Конечно же, сразу встала задача избрать нового Генерального секретаря ЦК КПСС. По этому вопросу прежде всего должно было сказать свое слово Политбюро. И оно сказало: единодушно, дружно выдвинуло кандидатуру М. С. Горбачева. Необходимо было внести это предложение на рассмотрение Пленума ЦК КПСС, который созвали немедленно.
Михаил Сергеевич Горбачев и до избрания был высокоавторитетным деятелем в партии. Страна его знала. Перед этим в течение почти семи лет он уже работал в Москве на высших руководящих партийных постах.
Помню 1978 год. Дня за три до очередного Пленума ЦК КПСС позвонил мне Леонид Ильич Брежнев и сказал:
— Хотел бы узнать твое мнение по одному вопросу. Что, если предложить пополнить Секретариат ЦК товарищем Горбачевым? Он сейчас первый секретарь Ставропольского крайкома партии. Как ты думаешь?
Мой ответ был таким:
— Лично я вместе с Горбачевым не работал, и мне трудно высказаться конкретно со ссылкой на свой опыт. Но в разное время я разговаривал с членами и кандидатами в члены Политбюро, с секретарями ЦК. От них да и от других я слышал о первом секретаре Ставропольского крайкома много хорошего. Это коммунист, прямой, честный, очень подготовленный.
А потом я подчеркнул:
— Если у тебя такие же сведения, то, по-моему, на предстоящем Пленуме ЦК следует внести на рассмотрение его кандидатуру.
И в заключение добавил:
— Уверен, что Пленум с этим согласится.
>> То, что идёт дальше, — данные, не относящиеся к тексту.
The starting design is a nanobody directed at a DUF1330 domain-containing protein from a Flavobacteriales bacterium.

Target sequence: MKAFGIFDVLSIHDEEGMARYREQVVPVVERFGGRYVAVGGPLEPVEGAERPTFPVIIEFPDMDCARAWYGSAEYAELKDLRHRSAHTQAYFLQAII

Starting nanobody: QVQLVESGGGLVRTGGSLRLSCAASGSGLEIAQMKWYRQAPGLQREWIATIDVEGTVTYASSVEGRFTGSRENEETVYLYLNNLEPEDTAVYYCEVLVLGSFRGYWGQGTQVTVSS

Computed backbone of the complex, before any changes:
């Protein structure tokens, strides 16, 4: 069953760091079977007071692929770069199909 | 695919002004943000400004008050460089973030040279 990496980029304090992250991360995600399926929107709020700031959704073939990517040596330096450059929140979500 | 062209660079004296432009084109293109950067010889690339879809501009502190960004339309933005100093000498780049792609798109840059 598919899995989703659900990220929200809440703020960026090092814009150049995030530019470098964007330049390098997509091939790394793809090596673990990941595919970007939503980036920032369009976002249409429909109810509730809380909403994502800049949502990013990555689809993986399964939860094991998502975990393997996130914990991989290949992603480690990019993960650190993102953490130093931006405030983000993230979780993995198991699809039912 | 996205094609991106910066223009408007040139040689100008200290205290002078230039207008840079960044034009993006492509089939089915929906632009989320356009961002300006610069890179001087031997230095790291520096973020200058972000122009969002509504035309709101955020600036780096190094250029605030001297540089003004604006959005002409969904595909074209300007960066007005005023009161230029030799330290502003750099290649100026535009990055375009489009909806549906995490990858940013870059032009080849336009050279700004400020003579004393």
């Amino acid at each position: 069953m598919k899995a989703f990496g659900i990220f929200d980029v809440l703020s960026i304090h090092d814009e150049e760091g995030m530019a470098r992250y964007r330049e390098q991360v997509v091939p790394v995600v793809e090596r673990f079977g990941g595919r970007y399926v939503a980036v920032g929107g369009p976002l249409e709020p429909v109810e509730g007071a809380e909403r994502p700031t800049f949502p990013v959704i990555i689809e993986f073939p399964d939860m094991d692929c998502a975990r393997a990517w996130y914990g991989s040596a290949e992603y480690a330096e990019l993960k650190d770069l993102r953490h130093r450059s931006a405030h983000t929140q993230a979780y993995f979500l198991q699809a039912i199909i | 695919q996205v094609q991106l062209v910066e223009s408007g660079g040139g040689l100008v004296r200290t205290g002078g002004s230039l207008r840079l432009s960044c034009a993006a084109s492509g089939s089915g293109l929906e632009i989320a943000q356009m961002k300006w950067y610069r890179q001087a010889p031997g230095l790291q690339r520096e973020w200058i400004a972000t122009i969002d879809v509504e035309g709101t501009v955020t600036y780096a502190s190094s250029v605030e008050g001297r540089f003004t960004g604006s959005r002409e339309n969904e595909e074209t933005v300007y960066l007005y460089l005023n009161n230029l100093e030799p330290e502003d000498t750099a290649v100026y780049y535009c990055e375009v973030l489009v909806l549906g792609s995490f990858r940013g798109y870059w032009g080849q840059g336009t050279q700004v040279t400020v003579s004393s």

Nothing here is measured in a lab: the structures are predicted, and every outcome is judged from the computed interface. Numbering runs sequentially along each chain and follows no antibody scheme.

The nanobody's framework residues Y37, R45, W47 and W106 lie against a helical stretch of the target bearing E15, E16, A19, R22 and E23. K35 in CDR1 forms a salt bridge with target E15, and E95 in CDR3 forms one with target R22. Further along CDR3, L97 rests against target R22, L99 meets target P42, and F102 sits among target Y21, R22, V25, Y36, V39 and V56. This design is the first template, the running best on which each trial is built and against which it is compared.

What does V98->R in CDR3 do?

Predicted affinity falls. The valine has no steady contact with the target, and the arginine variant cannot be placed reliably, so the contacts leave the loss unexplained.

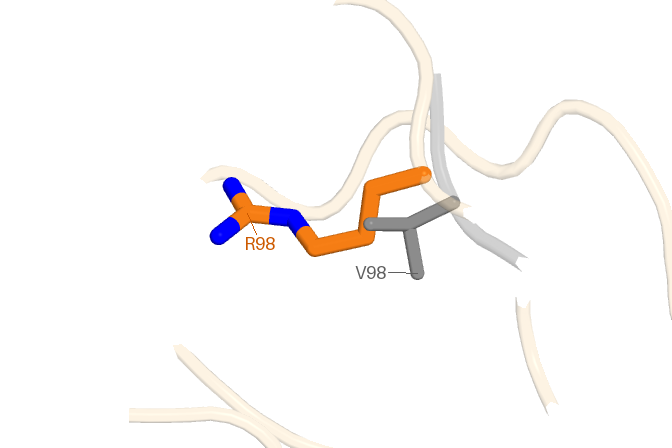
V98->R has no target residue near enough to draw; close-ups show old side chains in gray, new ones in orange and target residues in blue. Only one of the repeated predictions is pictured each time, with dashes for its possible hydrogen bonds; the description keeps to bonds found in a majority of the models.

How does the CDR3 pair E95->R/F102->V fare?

Леонид Ильич мне сказал:
— Непосредственно по работе с Горбачевым я тоже не сталкивался, но и я много слышал о нем хорошего. Так что, пожалуй, внесу это предложение на рассмотрение ЦК.
Он так и сделал.
На мартовском (1985 г.) Пленуме ЦК я по поручению Политбюро выступил с предложением избрать Генеральным секретарем ЦК КПСС Михаила Сергеевича Горбачева и обосновал это предложение. Речь была опубликована в печати, и поэтому нет необходимости воспроизводить ее содержание. Она известна партии и народу. Пленум единогласно принял положительное решение.
Последующий период выявил богатые грани таланта М. С. Горбачева как выдающегося партийного и государственного деятеля, тонкого, дальновидного, прозорливого политика, человека острого и сильного ума. Партия и народ именно так оценивают его личность.